The Analysis of Field Strains Isolated From Food, Animal and Clinical Sources Uncovers Natural Mutations in Listeria monocytogenes Nisin Resistance Genes

Nisin is a commonly used bacteriocin for controlling spoilage and pathogenic bacteria in food products. Strains possessing high natural nisin resistance that reduce the potency of this bacteriocin against Listeria monocytogenes have been described. Our study sought to gather more insights into nisin resistance mechanisms in natural L. monocytogenes populations by examining a collection of 356 field strains that were isolated from different foods, food production environments, animals and human infections. A growth curve analysis-based approach was used to access nisin inhibition levels and assign the L. monocytogenes strains into three nisin response phenotypic categories; resistant (66%), intermediate (26%) and sensitive (8%). Using this categorization isolation source, serotype, genetic lineage, clonal complex (CC) and strain-dependent natural variation in nisin phenotypic resistance among L. monocytogenes field strains was revealed.

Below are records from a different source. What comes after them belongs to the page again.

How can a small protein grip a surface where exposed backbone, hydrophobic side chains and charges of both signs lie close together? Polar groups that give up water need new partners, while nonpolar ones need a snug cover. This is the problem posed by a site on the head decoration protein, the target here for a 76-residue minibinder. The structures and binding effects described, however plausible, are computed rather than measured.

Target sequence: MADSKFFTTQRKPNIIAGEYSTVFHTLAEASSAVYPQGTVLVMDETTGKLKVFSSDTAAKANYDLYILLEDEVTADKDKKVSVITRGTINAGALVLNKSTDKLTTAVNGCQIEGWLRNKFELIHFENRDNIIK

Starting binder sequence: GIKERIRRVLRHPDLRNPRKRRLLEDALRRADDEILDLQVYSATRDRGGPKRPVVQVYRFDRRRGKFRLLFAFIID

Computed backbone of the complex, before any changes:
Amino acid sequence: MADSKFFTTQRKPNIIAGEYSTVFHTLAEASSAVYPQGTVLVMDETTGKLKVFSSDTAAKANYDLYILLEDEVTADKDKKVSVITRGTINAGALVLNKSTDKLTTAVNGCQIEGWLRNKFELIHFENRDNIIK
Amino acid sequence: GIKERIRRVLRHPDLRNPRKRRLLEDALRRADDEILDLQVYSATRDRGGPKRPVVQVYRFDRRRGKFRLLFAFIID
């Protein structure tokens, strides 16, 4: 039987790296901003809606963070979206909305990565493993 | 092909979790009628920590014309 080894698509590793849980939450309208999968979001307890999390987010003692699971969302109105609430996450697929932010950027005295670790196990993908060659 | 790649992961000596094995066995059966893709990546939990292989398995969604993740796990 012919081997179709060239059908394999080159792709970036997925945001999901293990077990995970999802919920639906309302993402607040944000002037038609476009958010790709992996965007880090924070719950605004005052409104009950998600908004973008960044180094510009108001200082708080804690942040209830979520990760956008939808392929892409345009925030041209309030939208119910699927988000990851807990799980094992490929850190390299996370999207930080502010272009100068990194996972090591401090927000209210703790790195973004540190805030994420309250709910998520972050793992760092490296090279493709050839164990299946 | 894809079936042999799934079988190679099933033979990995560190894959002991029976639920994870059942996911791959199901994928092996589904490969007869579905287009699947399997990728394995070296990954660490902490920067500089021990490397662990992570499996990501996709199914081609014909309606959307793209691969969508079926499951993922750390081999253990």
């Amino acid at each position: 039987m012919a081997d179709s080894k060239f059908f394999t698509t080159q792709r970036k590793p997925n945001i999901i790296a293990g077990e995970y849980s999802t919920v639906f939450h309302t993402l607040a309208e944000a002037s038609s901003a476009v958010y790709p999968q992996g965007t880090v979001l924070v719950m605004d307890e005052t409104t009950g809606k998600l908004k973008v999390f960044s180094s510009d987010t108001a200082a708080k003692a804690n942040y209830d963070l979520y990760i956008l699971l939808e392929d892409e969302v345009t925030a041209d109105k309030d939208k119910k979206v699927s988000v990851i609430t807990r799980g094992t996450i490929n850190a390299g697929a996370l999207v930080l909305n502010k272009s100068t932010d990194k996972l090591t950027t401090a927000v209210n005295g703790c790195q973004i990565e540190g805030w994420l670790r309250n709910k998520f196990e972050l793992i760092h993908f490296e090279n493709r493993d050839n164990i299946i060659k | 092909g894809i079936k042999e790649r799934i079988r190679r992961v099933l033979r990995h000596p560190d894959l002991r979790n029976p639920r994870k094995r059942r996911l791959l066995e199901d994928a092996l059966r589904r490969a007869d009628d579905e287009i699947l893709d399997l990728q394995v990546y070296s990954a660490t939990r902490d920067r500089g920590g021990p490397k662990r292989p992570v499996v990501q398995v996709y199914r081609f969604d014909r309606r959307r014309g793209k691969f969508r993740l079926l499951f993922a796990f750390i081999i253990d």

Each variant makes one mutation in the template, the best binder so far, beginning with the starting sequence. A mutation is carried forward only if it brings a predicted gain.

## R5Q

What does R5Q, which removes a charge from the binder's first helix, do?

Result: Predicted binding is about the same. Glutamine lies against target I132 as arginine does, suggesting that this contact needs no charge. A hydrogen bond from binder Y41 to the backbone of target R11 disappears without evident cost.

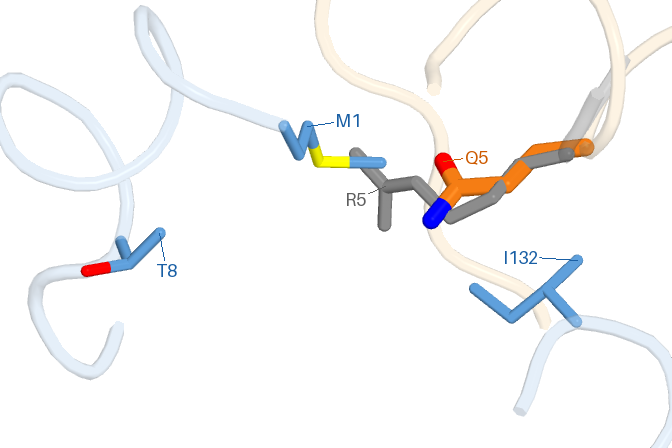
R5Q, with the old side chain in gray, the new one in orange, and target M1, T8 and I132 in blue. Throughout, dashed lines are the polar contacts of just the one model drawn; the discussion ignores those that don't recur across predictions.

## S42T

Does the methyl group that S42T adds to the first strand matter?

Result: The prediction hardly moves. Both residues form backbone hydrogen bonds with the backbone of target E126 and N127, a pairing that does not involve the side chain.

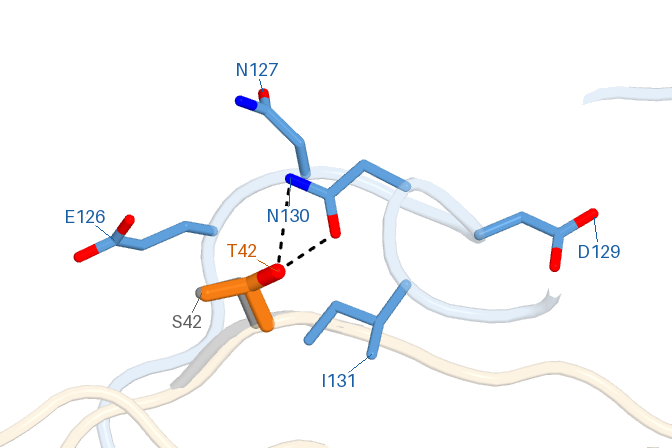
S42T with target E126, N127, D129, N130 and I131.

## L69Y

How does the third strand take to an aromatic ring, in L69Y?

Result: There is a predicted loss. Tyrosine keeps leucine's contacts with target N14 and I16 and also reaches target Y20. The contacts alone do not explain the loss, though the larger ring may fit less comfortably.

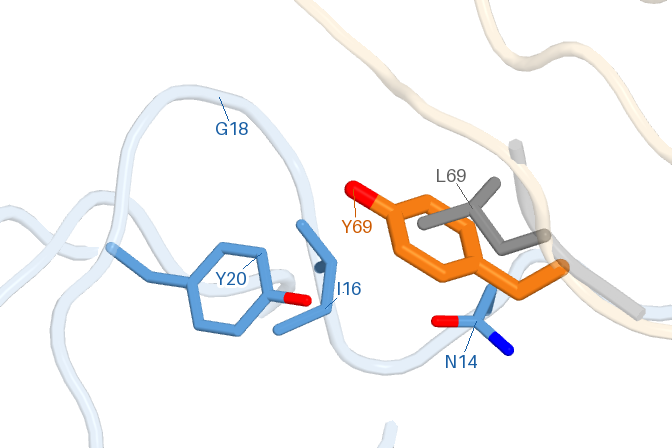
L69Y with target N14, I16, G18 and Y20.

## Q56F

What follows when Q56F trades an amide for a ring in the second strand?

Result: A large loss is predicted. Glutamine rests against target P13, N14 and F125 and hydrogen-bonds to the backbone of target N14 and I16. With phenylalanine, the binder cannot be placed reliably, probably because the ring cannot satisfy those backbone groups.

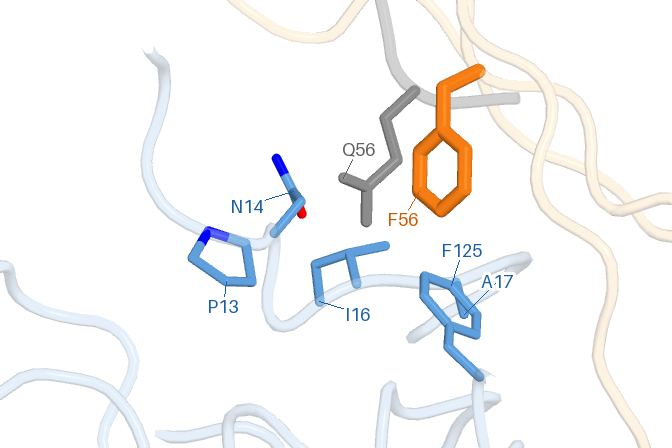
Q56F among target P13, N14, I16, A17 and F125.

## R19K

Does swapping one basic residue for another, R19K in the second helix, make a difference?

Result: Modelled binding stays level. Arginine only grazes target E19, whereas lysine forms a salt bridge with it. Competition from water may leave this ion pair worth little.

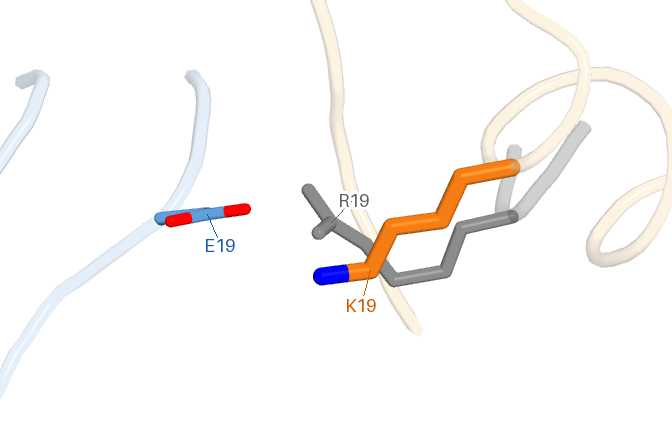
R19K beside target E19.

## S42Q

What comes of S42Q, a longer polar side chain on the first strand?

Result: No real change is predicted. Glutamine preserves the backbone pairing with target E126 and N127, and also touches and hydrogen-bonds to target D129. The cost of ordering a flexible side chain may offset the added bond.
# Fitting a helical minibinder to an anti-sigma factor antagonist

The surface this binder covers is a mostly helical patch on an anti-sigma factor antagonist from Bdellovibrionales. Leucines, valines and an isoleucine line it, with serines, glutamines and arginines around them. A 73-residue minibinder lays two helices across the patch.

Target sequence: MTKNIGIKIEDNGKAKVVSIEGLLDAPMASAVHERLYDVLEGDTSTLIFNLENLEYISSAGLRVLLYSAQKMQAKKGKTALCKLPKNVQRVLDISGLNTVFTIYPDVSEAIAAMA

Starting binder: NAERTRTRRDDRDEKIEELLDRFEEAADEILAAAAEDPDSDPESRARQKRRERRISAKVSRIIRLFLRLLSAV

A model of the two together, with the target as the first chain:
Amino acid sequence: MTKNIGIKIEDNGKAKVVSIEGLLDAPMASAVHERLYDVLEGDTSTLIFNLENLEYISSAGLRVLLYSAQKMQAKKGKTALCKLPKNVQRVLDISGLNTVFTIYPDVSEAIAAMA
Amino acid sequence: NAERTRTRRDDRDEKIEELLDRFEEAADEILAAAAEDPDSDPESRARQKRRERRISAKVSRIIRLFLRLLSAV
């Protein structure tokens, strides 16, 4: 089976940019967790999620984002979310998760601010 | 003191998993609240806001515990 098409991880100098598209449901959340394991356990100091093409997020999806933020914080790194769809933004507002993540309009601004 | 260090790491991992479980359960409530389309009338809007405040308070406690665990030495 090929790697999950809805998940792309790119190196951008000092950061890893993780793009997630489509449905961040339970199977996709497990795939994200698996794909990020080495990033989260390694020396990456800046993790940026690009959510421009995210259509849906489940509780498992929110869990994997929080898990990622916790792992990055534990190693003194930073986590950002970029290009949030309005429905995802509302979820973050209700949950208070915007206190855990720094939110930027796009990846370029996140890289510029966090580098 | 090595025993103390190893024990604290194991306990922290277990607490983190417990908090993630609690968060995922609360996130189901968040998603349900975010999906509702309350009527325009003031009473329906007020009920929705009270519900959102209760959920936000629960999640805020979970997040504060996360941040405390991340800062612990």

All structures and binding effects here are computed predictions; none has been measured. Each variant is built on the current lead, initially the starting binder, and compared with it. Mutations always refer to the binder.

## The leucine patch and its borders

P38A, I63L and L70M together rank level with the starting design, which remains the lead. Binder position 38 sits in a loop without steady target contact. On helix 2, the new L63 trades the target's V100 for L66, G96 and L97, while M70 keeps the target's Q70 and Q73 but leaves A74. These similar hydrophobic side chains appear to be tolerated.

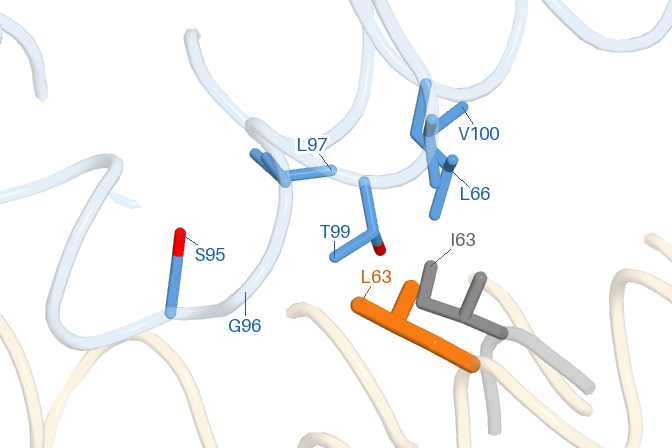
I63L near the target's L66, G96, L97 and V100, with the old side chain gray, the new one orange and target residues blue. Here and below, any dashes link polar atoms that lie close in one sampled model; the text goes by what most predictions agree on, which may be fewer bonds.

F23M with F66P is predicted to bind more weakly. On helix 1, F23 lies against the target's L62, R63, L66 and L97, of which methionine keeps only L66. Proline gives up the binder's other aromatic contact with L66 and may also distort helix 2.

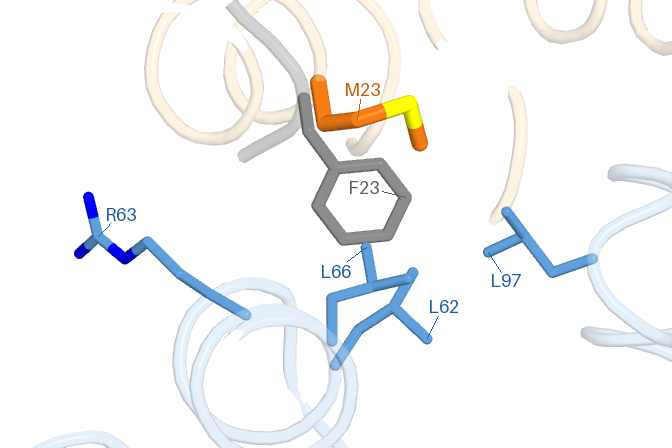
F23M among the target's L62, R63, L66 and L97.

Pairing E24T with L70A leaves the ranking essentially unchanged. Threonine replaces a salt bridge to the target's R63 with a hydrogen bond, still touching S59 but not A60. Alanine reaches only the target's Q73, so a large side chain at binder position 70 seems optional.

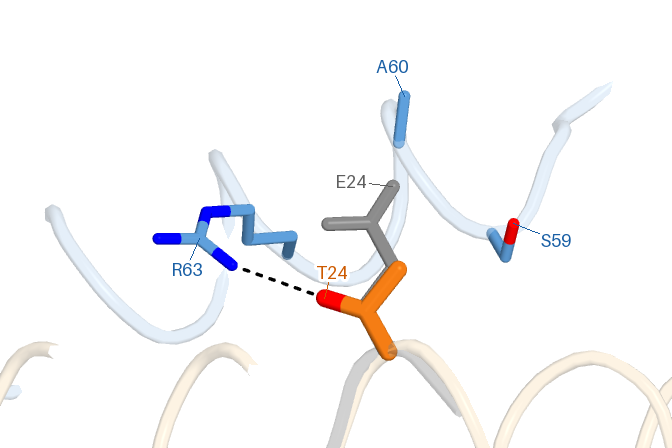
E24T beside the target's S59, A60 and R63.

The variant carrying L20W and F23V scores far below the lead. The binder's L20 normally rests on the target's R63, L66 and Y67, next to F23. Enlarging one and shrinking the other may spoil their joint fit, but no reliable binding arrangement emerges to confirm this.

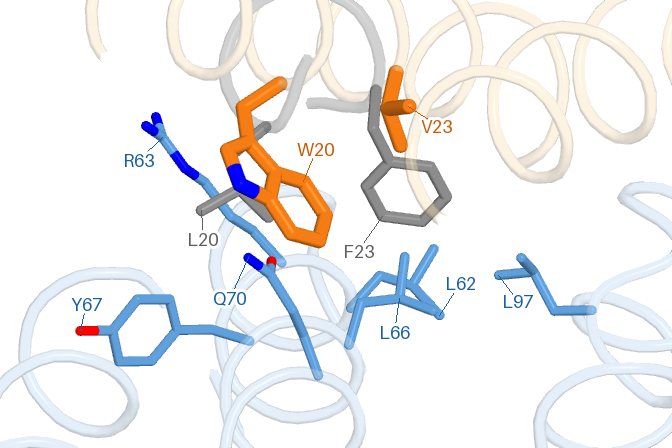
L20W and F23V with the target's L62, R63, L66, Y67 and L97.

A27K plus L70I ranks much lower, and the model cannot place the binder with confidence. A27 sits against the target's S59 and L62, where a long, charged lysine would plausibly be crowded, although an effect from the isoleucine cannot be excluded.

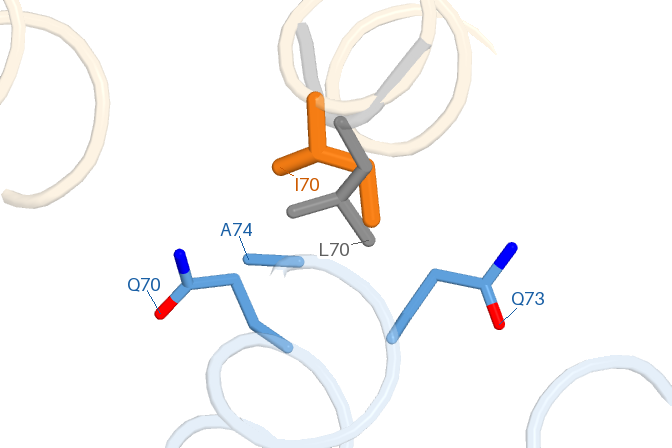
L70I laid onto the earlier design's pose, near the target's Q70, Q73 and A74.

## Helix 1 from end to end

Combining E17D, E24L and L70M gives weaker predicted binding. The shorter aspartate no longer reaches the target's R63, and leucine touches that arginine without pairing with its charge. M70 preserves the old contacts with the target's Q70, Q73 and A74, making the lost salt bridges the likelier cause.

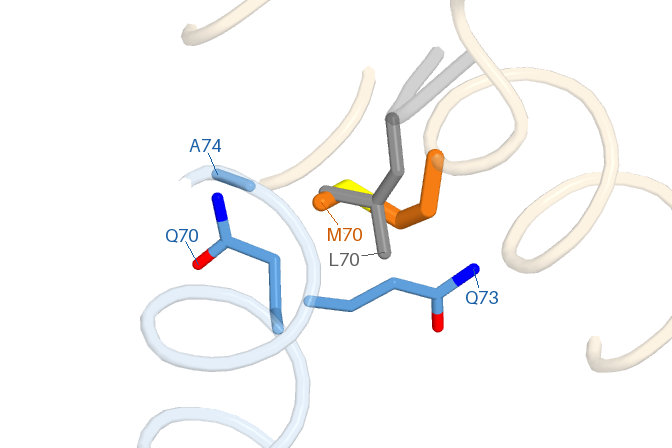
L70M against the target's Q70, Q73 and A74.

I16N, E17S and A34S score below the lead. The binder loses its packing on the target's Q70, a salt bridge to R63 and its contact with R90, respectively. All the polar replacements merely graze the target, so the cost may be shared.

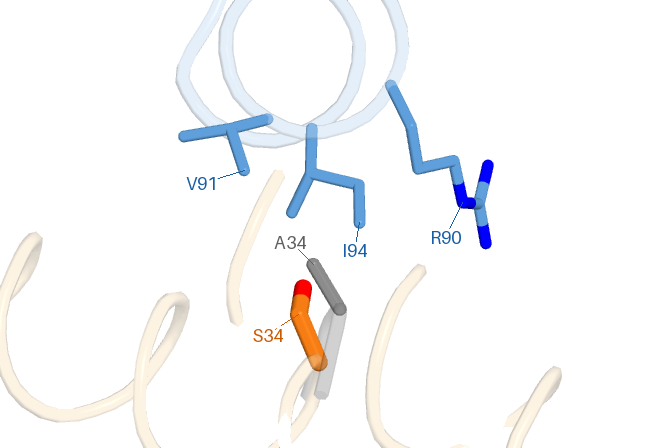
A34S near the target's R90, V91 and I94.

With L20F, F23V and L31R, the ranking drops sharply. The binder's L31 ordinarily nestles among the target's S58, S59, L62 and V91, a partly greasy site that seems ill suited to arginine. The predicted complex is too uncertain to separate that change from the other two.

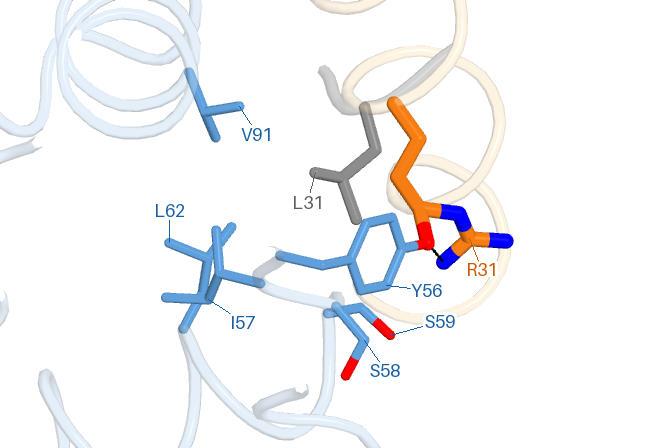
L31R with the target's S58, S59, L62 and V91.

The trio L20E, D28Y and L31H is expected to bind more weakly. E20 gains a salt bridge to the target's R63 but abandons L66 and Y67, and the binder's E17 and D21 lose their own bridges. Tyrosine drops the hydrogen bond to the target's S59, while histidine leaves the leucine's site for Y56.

The sequencing and comparison of known nisin response genes in a selection of high nisin resistance and sensitivity strains enabled the identification of different natural mutations that associated with increased nisin resistance and sensitivity in this bacterium. High nisin resistance was detected in strains harboring RsbU G77S and PBPB3 V240F amino acid substitution mutations, which also showed increased detergent stress resistance as well as increased virulence in a zebra fish infection model. On the other hand, high natural nisin sensitivity was detected among strains with mutations in sigB, vir and dlt operons that also showed increased lysozyme sensitivity and lower virulence. Overall, our study identified naturally selected mutations were identified involving pbpB3 (lm0441) as well as sigB, vir and dlt operon genes that contribute to intrinsic nisin resistance in L. monocytogenes field strains recovered from various food and human associated sources. The identification and validation of these natural occurring mutations in nisin response genes showed that combining growth parameter-based phenotypic analysis and targeted gene sequencing is an effective approach that can be useful for identifying novel nisin response genes among L. monocytogenes field strains.